WHAT NEEDS TO BE DONE:
Exactly as written, return the entries below, minus any pictures.

[MATERIAL FOR THIS EXERCISE — start]

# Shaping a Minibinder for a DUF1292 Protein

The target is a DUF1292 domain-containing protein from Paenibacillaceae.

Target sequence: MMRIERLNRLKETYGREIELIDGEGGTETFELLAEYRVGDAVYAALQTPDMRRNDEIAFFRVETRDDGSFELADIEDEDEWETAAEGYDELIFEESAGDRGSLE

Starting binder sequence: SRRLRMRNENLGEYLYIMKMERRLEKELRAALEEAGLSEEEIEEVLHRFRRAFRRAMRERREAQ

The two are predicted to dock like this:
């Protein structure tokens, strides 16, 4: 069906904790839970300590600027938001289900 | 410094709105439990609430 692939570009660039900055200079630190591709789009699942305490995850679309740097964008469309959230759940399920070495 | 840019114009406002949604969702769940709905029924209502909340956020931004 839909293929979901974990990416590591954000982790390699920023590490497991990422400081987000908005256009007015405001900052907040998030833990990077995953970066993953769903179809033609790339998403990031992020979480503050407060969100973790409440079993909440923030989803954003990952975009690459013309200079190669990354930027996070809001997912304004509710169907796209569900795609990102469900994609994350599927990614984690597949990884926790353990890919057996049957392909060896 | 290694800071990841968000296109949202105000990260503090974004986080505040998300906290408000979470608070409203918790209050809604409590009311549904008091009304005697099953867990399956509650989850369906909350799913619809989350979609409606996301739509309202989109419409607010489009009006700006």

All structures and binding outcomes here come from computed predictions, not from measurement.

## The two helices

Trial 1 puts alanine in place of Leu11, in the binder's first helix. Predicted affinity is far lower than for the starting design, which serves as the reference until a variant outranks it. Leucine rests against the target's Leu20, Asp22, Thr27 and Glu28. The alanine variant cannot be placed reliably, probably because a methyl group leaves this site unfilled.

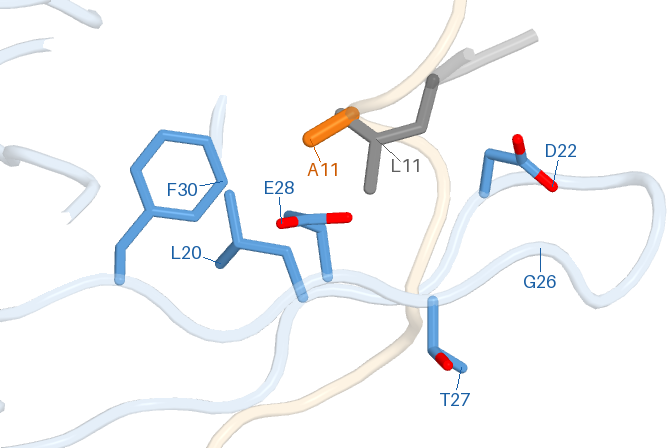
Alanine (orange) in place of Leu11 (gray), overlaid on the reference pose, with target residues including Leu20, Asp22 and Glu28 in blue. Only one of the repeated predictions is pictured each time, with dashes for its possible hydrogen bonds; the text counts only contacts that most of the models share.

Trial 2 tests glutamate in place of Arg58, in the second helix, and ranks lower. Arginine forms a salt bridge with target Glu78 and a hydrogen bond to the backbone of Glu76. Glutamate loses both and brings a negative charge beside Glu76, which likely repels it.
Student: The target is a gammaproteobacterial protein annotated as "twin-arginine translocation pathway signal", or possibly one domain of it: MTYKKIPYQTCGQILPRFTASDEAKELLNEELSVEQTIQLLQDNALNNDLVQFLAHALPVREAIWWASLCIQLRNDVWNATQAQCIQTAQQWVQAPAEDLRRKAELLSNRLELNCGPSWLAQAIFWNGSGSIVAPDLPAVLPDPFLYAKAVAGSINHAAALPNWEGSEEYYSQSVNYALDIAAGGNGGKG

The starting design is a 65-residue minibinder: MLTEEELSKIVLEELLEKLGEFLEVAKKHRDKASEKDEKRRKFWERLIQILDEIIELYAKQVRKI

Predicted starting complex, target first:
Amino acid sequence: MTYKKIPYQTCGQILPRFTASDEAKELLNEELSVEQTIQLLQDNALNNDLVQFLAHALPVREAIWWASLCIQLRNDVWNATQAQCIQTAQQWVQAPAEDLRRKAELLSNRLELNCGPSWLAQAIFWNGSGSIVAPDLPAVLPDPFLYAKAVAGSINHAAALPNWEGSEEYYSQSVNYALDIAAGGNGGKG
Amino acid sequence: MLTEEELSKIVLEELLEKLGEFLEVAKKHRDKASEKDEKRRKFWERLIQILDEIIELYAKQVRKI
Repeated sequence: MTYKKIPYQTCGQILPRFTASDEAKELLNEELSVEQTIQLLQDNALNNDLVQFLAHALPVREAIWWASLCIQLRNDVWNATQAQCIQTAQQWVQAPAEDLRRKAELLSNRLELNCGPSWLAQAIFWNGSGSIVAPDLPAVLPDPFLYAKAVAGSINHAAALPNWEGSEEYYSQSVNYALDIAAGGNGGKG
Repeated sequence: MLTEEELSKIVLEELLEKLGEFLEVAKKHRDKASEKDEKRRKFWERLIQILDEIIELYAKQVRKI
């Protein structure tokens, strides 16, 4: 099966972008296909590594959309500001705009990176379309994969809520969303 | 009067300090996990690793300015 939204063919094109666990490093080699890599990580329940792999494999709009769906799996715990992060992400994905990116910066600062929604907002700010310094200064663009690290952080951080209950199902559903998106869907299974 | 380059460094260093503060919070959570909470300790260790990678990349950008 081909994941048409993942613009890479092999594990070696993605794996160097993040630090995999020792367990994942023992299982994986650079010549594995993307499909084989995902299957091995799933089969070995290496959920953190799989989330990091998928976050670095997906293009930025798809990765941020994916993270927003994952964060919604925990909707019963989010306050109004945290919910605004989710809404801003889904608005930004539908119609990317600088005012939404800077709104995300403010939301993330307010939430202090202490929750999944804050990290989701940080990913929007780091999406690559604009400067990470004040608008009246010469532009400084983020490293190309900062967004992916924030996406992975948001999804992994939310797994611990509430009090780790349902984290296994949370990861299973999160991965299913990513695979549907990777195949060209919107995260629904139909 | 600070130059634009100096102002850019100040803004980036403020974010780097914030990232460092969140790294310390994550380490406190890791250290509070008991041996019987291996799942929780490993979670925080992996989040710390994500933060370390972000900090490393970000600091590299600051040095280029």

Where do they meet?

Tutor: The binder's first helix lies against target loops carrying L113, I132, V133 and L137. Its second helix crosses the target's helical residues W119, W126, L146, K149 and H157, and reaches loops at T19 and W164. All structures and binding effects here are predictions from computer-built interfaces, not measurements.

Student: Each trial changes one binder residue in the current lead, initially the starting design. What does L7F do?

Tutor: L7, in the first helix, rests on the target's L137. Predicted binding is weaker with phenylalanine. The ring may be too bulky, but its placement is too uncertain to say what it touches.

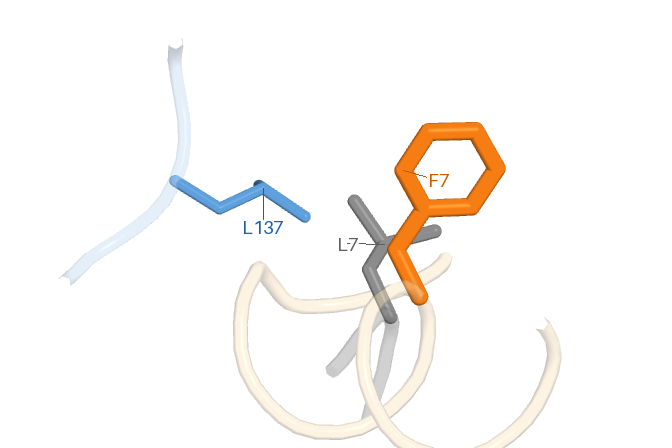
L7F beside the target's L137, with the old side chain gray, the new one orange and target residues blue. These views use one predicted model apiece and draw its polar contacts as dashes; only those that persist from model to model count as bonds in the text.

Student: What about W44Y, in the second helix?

[MATERIAL FOR THIS EXERCISE — finish]

TASK SOLUTION:
# Shaping a Minibinder for a DUF1292 Protein

The target is a DUF1292 domain-containing protein from Paenibacillaceae.

Target sequence: MMRIERLNRLKETYGREIELIDGEGGTETFELLAEYRVGDAVYAALQTPDMRRNDEIAFFRVETRDDGSFELADIEDEDEWETAAEGYDELIFEESAGDRGSLE

Starting binder sequence: SRRLRMRNENLGEYLYIMKMERRLEKELRAALEEAGLSEEEIEEVLHRFRRAFRRAMRERREAQ

The two are predicted to dock like this:
């Protein structure tokens, strides 16, 4: 069906904790839970300590600027938001289900 | 410094709105439990609430 692939570009660039900055200079630190591709789009699942305490995850679309740097964008469309959230759940399920070495 | 840019114009406002949604969702769940709905029924209502909340956020931004 839909293929979901974990990416590591954000982790390699920023590490497991990422400081987000908005256009007015405001900052907040998030833990990077995953970066993953769903179809033609790339998403990031992020979480503050407060969100973790409440079993909440923030989803954003990952975009690459013309200079190669990354930027996070809001997912304004509710169907796209569900795609990102469900994609994350599927990614984690597949990884926790353990890919057996049957392909060896 | 290694800071990841968000296109949202105000990260503090974004986080505040998300906290408000979470608070409203918790209050809604409590009311549904008091009304005697099953867990399956509650989850369906909350799913619809989350979609409606996301739509309202989109419409607010489009009006700006």

All structures and binding outcomes here come from computed predictions, not from measurement.

## The two helices

Trial 1 puts alanine in place of Leu11, in the binder's first helix. Predicted affinity is far lower than for the starting design, which serves as the reference until a variant outranks it. Leucine rests against the target's Leu20, Asp22, Thr27 and Glu28. The alanine variant cannot be placed reliably, probably because a methyl group leaves this site unfilled.

Alanine (orange) in place of Leu11 (gray), overlaid on the reference pose, with target residues including Leu20, Asp22 and Glu28 in blue. Only one of the repeated predictions is pictured each time, with dashes for its possible hydrogen bonds; the text counts only contacts that most of the models share.

Trial 2 tests glutamate in place of Arg58, in the second helix, and ranks lower. Arginine forms a salt bridge with target Glu78 and a hydrogen bond to the backbone of Glu76. Glutamate loses both and brings a negative charge beside Glu76, which likely repels it.
Student: The target is a gammaproteobacterial protein annotated as "twin-arginine translocation pathway signal", or possibly one domain of it: MTYKKIPYQTCGQILPRFTASDEAKELLNEELSVEQTIQLLQDNALNNDLVQFLAHALPVREAIWWASLCIQLRNDVWNATQAQCIQTAQQWVQAPAEDLRRKAELLSNRLELNCGPSWLAQAIFWNGSGSIVAPDLPAVLPDPFLYAKAVAGSINHAAALPNWEGSEEYYSQSVNYALDIAAGGNGGKG

The starting design is a 65-residue minibinder: MLTEEELSKIVLEELLEKLGEFLEVAKKHRDKASEKDEKRRKFWERLIQILDEIIELYAKQVRKI

Predicted starting complex, target first:
Amino acid sequence: MTYKKIPYQTCGQILPRFTASDEAKELLNEELSVEQTIQLLQDNALNNDLVQFLAHALPVREAIWWASLCIQLRNDVWNATQAQCIQTAQQWVQAPAEDLRRKAELLSNRLELNCGPSWLAQAIFWNGSGSIVAPDLPAVLPDPFLYAKAVAGSINHAAALPNWEGSEEYYSQSVNYALDIAAGGNGGKG
Amino acid sequence: MLTEEELSKIVLEELLEKLGEFLEVAKKHRDKASEKDEKRRKFWERLIQILDEIIELYAKQVRKI
Repeated sequence: MTYKKIPYQTCGQILPRFTASDEAKELLNEELSVEQTIQLLQDNALNNDLVQFLAHALPVREAIWWASLCIQLRNDVWNATQAQCIQTAQQWVQAPAEDLRRKAELLSNRLELNCGPSWLAQAIFWNGSGSIVAPDLPAVLPDPFLYAKAVAGSINHAAALPNWEGSEEYYSQSVNYALDIAAGGNGGKG
Repeated sequence: MLTEEELSKIVLEELLEKLGEFLEVAKKHRDKASEKDEKRRKFWERLIQILDEIIELYAKQVRKI
């Protein structure tokens, strides 16, 4: 099966972008296909590594959309500001705009990176379309994969809520969303 | 009067300090996990690793300015 939204063919094109666990490093080699890599990580329940792999494999709009769906799996715990992060992400994905990116910066600062929604907002700010310094200064663009690290952080951080209950199902559903998106869907299974 | 380059460094260093503060919070959570909470300790260790990678990349950008 081909994941048409993942613009890479092999594990070696993605794996160097993040630090995999020792367990994942023992299982994986650079010549594995993307499909084989995902299957091995799933089969070995290496959920953190799989989330990091998928976050670095997906293009930025798809990765941020994916993270927003994952964060919604925990909707019963989010306050109004945290919910605004989710809404801003889904608005930004539908119609990317600088005012939404800077709104995300403010939301993330307010939430202090202490929750999944804050990290989701940080990913929007780091999406690559604009400067990470004040608008009246010469532009400084983020490293190309900062967004992916924030996406992975948001999804992994939310797994611990509430009090780790349902984290296994949370990861299973999160991965299913990513695979549907990777195949060209919107995260629904139909 | 600070130059634009100096102002850019100040803004980036403020974010780097914030990232460092969140790294310390994550380490406190890791250290509070008991041996019987291996799942929780490993979670925080992996989040710390994500933060370390972000900090490393970000600091590299600051040095280029």

Where do they meet?

Tutor: The binder's first helix lies against target loops carrying L113, I132, V133 and L137. Its second helix crosses the target's helical residues W119, W126, L146, K149 and H157, and reaches loops at T19 and W164. All structures and binding effects here are predictions from computer-built interfaces, not measurements.

Student: Each trial changes one binder residue in the current lead, initially the starting design. What does L7F do?

Tutor: L7, in the first helix, rests on the target's L137. Predicted binding is weaker with phenylalanine. The ring may be too bulky, but its placement is too uncertain to say what it touches.

L7F beside the target's L137, with the old side chain gray, the new one orange and target residues blue. These views use one predicted model apiece and draw its polar contacts as dashes; only those that persist from model to model count as bonds in the text.

Student: What about W44Y, in the second helix?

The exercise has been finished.